Karena pencairan dilakukan berkala, status kepesertaan perlu dicek secara rutin agar penerima tidak tertinggal informasi. Pemeriksaan kini bisa dilakukan melalui portal resmi Cek Bansos Kemensos tanpa harus datang ke kantor dinas sosial.
Cara mengetahui status penerima PKH
Masyarakat hanya perlu menyiapkan KTP atau data identitas diri yang valid untuk melakukan pengecekan. Setelah portal terbuka, masukkan wilayah tempat tinggal dan nama lengkap sesuai kartu identitas.
Berikutnya, sistem akan meminta kode verifikasi yang tampil di layar sebelum pengguna menekan tombol Cari Data. Jika nama terdaftar, hasil pencarian akan menampilkan jenis bantuan yang diterima beserta progres pencairannya.
Syarat untuk kategori lansia dan disabilitas
Penerima PKH harus masuk dalam basis data kesejahteraan sosial pemerintah dan lolos verifikasi administrasi di tingkat daerah. Verifikasi lapangan juga dilakukan secara berkala untuk memastikan bantuan tetap tepat sasaran.
Untuk kategori lansia, batas umur minimal yang ditetapkan adalah 70 tahun. Sementara itu, prioritas bagi penyandang disabilitas diberikan kepada disabilitas berat yang membutuhkan bantuan fisik maupun sosial eksternal.
Calon penerima juga harus terdaftar dalam Data Terpadu Kesejahteraan Sosial atau DTKS. Status Keluarga Penerima Manfaat baru sah setelah seluruh proses verifikasi selesai.
Besaran bantuan PKH untuk tiap komponen
Besaran bantuan PKH berbeda sesuai komponen anggota keluarga dalam satu KPM. Pemerintah mengalokasikan dana untuk mendukung sektor kesehatan, pendidikan, dan kesejahteraan sosial.
Ibu hamil atau menyusui menerima Rp3.000.000 per tahun, begitu juga anak usia dini 0–6 tahun. Siswa SD atau sederajat mendapat Rp900.000, siswa SMP atau sederajat Rp1.500.000, dan siswa SMA atau sederajat Rp2.000.000.
Untuk lansia dan penyandang disabilitas berat, nominal bantuan yang diterima sama, yaitu Rp2.400.000 per tahun. Karena itu, dua kelompok ini tetap menjadi sasaran penting dalam penyaluran PKH bagi warga yang membutuhkan dukungan ekonomi lebih kuat.

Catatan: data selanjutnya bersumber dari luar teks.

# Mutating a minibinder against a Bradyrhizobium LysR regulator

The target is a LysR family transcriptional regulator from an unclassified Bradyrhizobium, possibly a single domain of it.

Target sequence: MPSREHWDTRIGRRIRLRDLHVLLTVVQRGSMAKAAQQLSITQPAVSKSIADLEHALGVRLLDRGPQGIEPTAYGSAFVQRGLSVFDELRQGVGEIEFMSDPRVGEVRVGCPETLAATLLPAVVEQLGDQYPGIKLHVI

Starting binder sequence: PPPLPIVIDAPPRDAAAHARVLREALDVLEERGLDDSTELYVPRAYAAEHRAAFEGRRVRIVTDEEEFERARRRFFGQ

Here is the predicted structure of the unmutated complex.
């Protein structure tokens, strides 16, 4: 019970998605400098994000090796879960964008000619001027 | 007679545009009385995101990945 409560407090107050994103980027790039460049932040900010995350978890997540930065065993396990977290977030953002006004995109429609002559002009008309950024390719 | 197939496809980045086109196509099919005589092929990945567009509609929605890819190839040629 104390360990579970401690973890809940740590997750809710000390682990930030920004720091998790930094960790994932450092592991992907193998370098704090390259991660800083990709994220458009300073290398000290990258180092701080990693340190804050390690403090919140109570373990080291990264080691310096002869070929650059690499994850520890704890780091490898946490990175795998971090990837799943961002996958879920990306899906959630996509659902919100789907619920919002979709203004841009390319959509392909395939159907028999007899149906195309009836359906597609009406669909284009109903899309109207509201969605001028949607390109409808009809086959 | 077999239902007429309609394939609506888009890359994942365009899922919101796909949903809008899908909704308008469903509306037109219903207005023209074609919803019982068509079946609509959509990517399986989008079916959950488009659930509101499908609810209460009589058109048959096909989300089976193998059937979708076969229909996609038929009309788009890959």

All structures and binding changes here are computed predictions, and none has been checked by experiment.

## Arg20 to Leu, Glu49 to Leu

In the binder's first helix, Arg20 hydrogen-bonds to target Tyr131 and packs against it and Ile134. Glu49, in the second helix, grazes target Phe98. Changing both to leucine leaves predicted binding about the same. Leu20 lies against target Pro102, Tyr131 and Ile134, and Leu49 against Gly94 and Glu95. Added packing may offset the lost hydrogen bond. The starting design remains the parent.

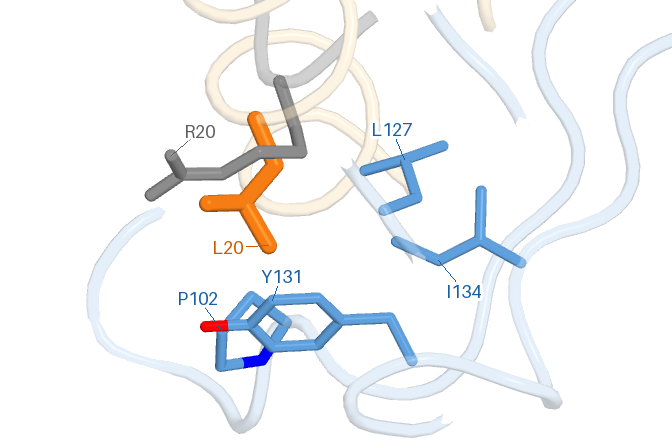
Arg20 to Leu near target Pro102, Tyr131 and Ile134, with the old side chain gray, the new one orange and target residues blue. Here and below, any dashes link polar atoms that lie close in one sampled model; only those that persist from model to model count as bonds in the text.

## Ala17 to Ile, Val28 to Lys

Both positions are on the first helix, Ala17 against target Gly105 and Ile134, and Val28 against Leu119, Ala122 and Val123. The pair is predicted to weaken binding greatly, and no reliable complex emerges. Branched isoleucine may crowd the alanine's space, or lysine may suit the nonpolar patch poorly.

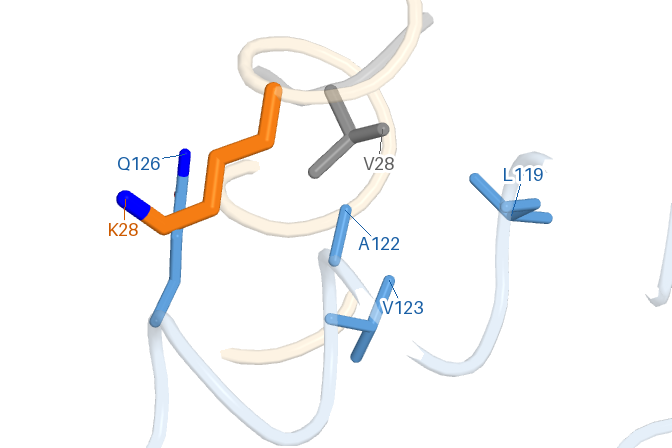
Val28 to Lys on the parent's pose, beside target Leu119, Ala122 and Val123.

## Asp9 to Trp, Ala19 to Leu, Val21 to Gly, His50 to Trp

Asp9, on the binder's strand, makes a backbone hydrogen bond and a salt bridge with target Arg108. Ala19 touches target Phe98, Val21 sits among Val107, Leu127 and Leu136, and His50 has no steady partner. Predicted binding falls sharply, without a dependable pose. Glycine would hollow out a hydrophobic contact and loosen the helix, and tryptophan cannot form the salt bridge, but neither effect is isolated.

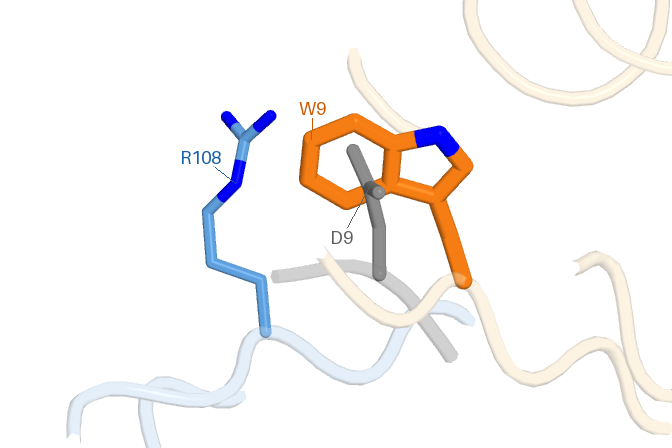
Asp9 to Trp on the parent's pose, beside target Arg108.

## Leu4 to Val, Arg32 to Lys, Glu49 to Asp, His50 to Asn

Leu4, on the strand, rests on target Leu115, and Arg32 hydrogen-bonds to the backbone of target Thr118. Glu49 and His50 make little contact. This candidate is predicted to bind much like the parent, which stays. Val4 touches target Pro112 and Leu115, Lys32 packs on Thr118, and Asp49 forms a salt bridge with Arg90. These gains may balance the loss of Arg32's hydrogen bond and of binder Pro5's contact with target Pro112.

Alasan pengecekan rutin tidak boleh diabaikan
Pemerintah terus memperbarui data kemiskinan untuk mencoret penerima yang dinilai sudah mampu secara ekonomi. Perubahan status ini bergantung pada evaluasi kondisi finansial keluarga penerima di lapangan.
Dengan pengecekan rutin, masyarakat bisa mengetahui apakah alokasi dana masih aktif atau sudah ditangguhkan. Cara ini juga membantu mengurangi risiko keterlambatan mengetahui dana bantuan yang sudah masuk ke rekening bank penyalur.